Crise au Mali : Amnesty International exige la levée du blocus à Bamako
Alors que le Groupe de soutien à l’islam et aux musulmans (Jnim) maintient un blocus routier autour de Bamako depuis près de trois semaines, la situation humanitaire se dégrade dans les régions du centre et du nord du Mali. Les populations civiles subissent de plein fouet les conséquences de ces attaques, privées d’accès aux denrées essentielles et aux soins.
Amnesty International tire la sonnette d’alarme ce vendredi 15 mai 2026, exigeant le respect absolu de la libre circulation des civils.
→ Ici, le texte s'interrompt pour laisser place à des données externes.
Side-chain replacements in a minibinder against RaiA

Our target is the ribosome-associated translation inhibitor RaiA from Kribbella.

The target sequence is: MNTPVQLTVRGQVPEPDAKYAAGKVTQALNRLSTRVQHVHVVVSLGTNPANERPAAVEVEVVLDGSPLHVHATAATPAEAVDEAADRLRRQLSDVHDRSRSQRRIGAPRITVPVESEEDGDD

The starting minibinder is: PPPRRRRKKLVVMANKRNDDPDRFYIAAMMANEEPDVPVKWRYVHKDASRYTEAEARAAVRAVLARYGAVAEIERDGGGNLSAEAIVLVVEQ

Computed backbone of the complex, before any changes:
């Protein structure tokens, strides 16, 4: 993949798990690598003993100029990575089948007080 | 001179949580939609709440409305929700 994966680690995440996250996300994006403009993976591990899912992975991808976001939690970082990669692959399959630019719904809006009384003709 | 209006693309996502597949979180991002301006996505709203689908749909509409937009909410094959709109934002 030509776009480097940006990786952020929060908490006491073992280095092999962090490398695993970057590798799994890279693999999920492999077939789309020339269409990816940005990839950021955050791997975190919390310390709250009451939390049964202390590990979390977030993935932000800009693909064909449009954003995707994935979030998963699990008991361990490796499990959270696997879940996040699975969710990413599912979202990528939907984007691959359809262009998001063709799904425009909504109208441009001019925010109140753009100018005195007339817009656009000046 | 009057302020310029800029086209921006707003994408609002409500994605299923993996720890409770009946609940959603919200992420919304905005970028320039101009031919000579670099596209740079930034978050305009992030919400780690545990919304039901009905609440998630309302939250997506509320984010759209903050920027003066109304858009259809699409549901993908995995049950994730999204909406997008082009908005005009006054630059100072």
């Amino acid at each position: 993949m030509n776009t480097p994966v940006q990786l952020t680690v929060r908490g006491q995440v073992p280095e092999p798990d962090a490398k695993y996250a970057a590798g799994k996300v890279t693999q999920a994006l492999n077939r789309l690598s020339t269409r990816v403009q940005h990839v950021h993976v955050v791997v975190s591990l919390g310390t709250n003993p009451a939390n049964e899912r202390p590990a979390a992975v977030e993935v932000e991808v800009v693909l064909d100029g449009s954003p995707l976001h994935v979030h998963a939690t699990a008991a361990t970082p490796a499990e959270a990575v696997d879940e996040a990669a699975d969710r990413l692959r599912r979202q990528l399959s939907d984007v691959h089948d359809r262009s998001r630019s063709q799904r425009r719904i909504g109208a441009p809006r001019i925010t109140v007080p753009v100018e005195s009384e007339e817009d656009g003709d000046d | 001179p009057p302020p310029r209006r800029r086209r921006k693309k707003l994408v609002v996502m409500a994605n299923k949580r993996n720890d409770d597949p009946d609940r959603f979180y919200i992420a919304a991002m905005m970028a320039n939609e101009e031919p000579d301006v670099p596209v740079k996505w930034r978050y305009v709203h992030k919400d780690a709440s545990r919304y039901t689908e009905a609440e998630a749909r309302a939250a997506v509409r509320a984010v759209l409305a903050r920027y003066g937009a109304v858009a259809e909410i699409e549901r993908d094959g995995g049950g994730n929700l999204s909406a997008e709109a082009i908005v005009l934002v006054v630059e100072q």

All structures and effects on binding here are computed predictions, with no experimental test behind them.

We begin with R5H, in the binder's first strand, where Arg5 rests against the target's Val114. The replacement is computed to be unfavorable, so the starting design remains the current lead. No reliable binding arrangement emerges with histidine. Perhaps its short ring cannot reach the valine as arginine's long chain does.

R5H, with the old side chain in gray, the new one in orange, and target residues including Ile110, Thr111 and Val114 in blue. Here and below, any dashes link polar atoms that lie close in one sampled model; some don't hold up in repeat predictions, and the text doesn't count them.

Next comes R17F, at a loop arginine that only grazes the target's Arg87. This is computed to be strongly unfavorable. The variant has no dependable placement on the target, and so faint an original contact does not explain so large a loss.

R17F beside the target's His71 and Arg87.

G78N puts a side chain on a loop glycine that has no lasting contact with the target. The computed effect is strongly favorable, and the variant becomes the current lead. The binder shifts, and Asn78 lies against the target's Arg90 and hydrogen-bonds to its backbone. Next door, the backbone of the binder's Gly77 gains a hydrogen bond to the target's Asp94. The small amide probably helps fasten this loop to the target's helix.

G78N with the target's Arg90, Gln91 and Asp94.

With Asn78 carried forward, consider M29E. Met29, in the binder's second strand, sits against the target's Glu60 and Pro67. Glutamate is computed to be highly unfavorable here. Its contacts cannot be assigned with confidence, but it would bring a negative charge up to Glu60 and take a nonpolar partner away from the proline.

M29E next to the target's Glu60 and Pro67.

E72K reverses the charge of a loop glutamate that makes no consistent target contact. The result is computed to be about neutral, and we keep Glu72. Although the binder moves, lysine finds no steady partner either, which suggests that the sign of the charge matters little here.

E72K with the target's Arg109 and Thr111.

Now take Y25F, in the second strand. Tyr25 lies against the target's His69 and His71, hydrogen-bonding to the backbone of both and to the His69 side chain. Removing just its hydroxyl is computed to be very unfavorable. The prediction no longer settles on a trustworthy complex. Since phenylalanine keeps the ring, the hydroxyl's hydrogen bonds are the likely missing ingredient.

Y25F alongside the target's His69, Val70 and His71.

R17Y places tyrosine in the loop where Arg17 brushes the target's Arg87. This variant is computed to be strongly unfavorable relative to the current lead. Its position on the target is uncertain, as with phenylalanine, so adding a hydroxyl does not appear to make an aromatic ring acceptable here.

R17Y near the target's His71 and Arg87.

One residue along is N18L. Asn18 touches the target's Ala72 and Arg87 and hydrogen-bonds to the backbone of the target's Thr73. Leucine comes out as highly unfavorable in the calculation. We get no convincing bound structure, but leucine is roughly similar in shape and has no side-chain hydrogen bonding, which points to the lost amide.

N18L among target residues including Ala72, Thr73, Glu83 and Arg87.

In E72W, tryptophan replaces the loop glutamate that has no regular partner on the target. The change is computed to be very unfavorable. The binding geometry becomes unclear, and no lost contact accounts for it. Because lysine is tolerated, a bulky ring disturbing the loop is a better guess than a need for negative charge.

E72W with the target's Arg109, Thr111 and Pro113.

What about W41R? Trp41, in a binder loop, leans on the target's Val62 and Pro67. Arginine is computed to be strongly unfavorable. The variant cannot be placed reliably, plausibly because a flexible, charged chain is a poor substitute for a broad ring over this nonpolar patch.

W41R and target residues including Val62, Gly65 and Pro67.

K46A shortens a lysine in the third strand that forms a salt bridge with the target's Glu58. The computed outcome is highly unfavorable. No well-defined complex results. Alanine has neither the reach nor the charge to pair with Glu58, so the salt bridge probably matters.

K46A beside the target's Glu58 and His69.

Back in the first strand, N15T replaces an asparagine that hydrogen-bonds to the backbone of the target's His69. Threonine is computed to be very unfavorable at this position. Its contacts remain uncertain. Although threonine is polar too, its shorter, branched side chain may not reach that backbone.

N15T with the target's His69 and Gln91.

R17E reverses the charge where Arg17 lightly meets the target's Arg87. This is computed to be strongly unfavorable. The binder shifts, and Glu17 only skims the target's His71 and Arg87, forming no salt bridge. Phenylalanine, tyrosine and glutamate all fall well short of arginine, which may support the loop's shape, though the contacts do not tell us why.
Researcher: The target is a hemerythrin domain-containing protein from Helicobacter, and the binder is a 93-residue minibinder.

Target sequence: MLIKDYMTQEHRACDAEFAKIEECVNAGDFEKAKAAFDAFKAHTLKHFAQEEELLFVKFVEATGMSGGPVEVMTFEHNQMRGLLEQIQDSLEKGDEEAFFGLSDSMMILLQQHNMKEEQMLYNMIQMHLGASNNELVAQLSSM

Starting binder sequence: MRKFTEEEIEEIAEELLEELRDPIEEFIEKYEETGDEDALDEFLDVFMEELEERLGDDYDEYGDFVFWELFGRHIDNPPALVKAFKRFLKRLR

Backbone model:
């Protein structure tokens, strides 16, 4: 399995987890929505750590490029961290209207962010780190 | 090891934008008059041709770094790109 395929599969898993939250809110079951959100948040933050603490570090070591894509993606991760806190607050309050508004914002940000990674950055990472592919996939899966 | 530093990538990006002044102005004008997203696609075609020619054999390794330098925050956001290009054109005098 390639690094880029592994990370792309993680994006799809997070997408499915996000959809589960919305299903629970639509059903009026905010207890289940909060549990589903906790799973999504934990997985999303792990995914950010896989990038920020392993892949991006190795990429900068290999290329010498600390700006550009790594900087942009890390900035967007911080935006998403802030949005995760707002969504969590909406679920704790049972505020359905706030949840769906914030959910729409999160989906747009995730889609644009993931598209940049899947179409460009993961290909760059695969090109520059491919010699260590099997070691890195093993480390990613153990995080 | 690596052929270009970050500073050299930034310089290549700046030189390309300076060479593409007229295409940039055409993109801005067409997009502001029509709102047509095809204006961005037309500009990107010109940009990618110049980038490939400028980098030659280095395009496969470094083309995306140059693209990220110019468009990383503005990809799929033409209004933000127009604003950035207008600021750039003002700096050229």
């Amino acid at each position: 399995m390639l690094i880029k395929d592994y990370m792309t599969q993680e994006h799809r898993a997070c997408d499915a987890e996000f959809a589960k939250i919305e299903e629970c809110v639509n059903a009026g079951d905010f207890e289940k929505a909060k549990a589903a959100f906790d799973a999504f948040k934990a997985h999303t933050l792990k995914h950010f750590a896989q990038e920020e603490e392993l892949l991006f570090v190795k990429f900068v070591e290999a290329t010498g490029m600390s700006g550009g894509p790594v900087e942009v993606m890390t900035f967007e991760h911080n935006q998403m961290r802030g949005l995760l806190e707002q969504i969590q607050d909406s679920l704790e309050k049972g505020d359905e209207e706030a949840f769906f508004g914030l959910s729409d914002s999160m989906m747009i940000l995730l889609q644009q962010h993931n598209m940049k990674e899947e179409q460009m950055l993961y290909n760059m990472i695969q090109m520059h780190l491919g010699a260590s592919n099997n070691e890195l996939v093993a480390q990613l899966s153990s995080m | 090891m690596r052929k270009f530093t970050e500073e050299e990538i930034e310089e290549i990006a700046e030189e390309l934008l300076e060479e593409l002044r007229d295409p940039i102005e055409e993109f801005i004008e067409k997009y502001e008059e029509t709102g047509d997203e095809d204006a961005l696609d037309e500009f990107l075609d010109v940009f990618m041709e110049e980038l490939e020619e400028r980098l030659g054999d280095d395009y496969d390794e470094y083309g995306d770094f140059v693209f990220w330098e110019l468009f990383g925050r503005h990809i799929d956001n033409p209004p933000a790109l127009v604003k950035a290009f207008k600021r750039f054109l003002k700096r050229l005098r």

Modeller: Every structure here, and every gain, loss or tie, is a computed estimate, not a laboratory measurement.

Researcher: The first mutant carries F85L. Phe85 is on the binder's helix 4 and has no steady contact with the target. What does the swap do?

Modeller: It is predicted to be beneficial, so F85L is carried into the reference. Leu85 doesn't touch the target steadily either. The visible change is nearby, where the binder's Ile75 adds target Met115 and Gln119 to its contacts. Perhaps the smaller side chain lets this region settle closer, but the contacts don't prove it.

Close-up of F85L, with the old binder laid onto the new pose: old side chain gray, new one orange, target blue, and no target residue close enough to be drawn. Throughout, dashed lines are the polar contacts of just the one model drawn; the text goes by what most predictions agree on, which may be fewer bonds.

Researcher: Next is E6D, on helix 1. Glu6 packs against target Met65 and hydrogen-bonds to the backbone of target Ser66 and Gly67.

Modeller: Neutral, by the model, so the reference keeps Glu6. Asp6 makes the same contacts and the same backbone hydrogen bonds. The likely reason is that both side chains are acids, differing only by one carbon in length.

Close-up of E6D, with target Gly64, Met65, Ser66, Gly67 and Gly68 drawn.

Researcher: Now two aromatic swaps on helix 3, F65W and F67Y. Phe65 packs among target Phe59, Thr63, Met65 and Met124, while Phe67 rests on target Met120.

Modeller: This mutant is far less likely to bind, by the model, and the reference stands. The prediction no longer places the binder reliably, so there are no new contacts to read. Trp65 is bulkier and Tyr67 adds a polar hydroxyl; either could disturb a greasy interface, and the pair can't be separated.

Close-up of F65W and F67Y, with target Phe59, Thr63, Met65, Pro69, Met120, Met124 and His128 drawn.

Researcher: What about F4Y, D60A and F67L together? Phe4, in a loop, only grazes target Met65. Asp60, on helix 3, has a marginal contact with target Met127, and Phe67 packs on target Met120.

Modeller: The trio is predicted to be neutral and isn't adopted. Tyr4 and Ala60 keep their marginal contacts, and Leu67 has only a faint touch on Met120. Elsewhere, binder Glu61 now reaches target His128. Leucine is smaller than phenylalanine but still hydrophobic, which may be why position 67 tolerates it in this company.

L’ONG dénonce un « blocus aux conséquences inacceptables », mettant en péril les droits fondamentaux à la sécurité alimentaire, à la santé et à la vie des habitants.
Dans un communiqué, l’organisation internationale souligne qu’un convoi de camions civils, transportant des fruits entre Bamako et Bougouni, a été attaqué par le Jnim le 6 mai dernier. Ces marchandises, destinées à des entreprises privées, n’étaient ni escortées par l’armée ni liées à un quelconque matériel militaire.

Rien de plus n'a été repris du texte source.